• WHAT IS EXPECTED
Take from the records below each line that holds "MKCGVFSIYDSAAGVFTAPTIDVTDVSAKRSFSQAVNNAGSVMGFKPSDFSLYRVGFFDVENGSIEPCVPPVQIVSADRCMKVVIDDEV".

DATA START

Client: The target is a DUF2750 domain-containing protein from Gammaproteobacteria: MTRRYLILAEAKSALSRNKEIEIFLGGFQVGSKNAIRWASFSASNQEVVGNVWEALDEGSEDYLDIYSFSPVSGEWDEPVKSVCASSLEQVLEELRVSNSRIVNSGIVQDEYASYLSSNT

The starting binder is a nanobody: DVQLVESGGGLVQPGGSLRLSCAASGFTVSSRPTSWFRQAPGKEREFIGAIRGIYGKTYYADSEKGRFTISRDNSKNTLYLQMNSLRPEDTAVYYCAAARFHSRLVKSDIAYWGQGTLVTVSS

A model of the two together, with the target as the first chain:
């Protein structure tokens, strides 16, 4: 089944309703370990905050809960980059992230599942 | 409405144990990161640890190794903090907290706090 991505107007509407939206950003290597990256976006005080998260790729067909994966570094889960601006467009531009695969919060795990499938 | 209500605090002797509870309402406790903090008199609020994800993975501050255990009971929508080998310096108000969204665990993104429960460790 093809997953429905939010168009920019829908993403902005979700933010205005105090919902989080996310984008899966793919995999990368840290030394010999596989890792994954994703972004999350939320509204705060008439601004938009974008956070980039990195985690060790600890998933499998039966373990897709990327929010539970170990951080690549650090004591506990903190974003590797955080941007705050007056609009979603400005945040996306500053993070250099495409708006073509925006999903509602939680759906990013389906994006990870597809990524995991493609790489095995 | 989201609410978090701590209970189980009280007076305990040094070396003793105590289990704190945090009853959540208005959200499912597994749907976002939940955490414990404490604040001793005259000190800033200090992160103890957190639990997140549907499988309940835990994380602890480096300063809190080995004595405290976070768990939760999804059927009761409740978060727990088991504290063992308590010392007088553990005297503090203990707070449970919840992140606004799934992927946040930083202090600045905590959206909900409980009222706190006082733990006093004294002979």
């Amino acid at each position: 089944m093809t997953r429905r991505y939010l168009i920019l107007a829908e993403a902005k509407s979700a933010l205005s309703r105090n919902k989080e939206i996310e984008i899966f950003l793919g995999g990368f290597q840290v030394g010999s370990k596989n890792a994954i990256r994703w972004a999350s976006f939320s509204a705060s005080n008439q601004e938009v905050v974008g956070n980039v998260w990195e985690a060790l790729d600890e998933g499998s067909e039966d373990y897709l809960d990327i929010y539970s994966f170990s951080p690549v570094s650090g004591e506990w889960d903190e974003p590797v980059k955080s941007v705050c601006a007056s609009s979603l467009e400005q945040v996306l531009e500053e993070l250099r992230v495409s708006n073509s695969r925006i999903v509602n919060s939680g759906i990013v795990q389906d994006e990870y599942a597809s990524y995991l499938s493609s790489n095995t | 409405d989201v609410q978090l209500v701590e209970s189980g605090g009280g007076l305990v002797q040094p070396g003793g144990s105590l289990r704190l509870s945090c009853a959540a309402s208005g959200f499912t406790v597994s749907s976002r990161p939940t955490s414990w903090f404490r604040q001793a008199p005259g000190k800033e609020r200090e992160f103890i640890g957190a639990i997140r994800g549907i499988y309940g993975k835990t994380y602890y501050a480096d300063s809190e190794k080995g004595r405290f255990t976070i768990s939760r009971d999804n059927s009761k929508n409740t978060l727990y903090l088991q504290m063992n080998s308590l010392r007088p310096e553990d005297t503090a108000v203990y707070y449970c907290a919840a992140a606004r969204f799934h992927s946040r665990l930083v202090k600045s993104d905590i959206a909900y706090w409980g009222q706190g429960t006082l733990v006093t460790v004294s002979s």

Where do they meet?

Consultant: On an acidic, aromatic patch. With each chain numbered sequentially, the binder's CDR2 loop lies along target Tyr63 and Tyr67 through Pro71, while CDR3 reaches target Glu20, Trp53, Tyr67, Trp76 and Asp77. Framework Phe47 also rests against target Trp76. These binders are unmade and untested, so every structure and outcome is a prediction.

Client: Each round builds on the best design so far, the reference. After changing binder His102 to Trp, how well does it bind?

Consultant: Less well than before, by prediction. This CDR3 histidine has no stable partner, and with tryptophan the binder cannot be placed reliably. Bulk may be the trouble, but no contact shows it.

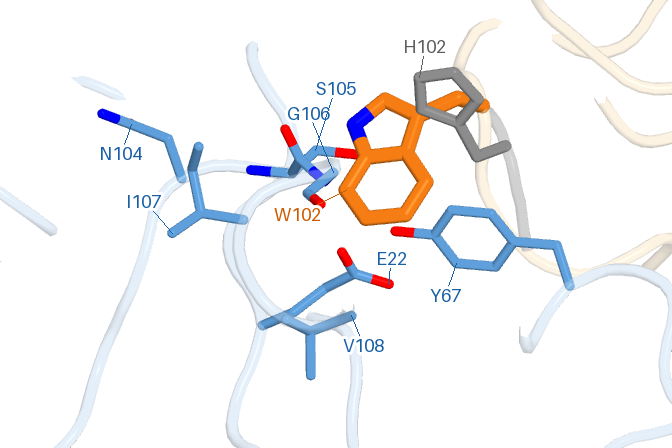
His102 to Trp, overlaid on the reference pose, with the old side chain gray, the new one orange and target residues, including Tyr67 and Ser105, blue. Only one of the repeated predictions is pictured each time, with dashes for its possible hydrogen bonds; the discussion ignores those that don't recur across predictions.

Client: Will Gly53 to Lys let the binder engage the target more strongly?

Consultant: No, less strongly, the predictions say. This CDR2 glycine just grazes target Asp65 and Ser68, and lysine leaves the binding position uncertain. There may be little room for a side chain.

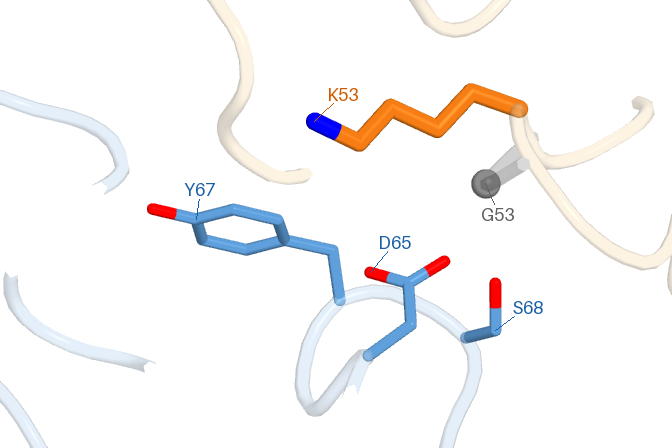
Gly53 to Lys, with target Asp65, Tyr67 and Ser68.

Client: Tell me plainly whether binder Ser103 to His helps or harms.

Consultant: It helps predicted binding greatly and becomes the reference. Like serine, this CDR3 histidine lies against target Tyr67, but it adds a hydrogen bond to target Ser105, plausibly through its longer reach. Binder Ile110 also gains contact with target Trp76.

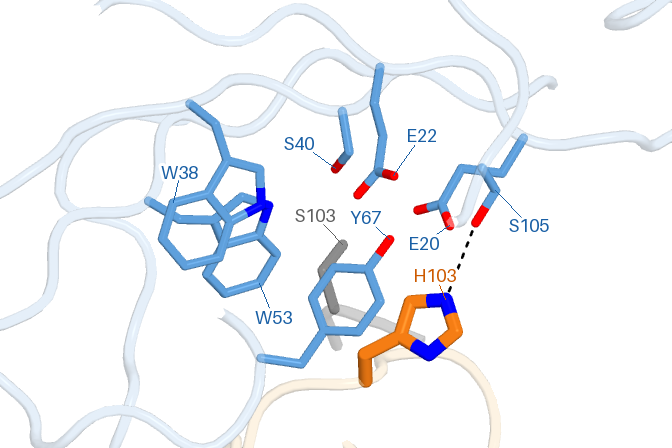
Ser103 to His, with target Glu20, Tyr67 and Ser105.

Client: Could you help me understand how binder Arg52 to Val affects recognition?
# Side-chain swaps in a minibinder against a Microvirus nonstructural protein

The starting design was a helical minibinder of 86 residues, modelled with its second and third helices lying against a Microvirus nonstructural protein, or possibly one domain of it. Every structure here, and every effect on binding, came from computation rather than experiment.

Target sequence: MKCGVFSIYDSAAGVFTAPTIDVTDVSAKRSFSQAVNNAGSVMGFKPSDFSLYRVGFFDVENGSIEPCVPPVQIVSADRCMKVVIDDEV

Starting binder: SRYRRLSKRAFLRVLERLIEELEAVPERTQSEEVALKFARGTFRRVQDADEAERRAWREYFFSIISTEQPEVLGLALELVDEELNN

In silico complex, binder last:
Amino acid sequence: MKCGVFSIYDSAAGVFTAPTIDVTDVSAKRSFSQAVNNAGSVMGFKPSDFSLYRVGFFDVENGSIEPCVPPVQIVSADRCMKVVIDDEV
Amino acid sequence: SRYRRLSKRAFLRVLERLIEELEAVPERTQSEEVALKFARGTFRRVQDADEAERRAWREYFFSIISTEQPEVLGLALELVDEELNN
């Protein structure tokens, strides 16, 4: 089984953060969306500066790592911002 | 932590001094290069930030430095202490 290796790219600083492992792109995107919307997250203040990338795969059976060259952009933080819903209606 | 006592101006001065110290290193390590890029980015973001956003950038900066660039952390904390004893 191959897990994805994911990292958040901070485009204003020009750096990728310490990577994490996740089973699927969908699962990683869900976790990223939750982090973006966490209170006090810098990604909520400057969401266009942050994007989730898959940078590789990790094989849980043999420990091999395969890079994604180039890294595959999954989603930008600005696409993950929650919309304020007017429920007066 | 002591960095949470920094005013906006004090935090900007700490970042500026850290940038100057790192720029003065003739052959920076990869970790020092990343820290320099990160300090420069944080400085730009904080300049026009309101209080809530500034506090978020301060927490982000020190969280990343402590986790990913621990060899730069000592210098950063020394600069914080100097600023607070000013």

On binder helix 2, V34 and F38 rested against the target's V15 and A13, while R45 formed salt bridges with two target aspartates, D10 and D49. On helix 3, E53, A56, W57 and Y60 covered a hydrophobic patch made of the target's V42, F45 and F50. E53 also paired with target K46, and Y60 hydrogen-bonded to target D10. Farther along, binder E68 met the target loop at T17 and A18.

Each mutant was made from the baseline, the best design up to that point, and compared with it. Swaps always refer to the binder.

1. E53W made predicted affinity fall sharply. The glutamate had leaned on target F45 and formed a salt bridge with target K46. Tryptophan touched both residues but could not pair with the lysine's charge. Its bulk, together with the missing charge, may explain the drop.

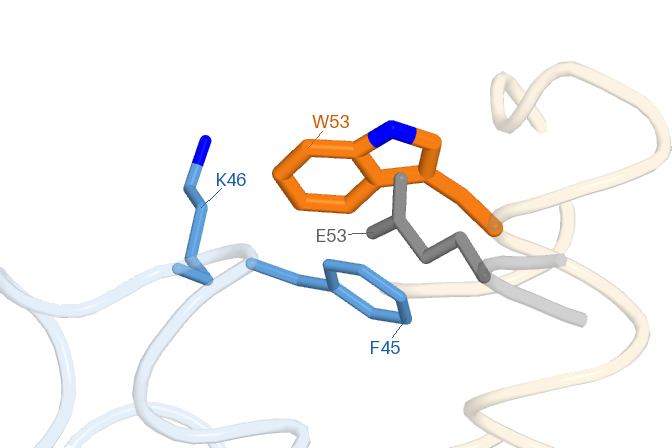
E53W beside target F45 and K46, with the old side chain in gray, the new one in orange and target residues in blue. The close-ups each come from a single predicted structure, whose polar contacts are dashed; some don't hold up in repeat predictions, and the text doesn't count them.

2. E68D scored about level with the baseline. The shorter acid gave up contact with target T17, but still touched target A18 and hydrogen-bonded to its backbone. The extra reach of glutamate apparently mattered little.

DATA END

• TASK RESULT
Target sequence: MKCGVFSIYDSAAGVFTAPTIDVTDVSAKRSFSQAVNNAGSVMGFKPSDFSLYRVGFFDVENGSIEPCVPPVQIVSADRCMKVVIDDEV
Amino acid sequence: MKCGVFSIYDSAAGVFTAPTIDVTDVSAKRSFSQAVNNAGSVMGFKPSDFSLYRVGFFDVENGSIEPCVPPVQIVSADRCMKVVIDDEV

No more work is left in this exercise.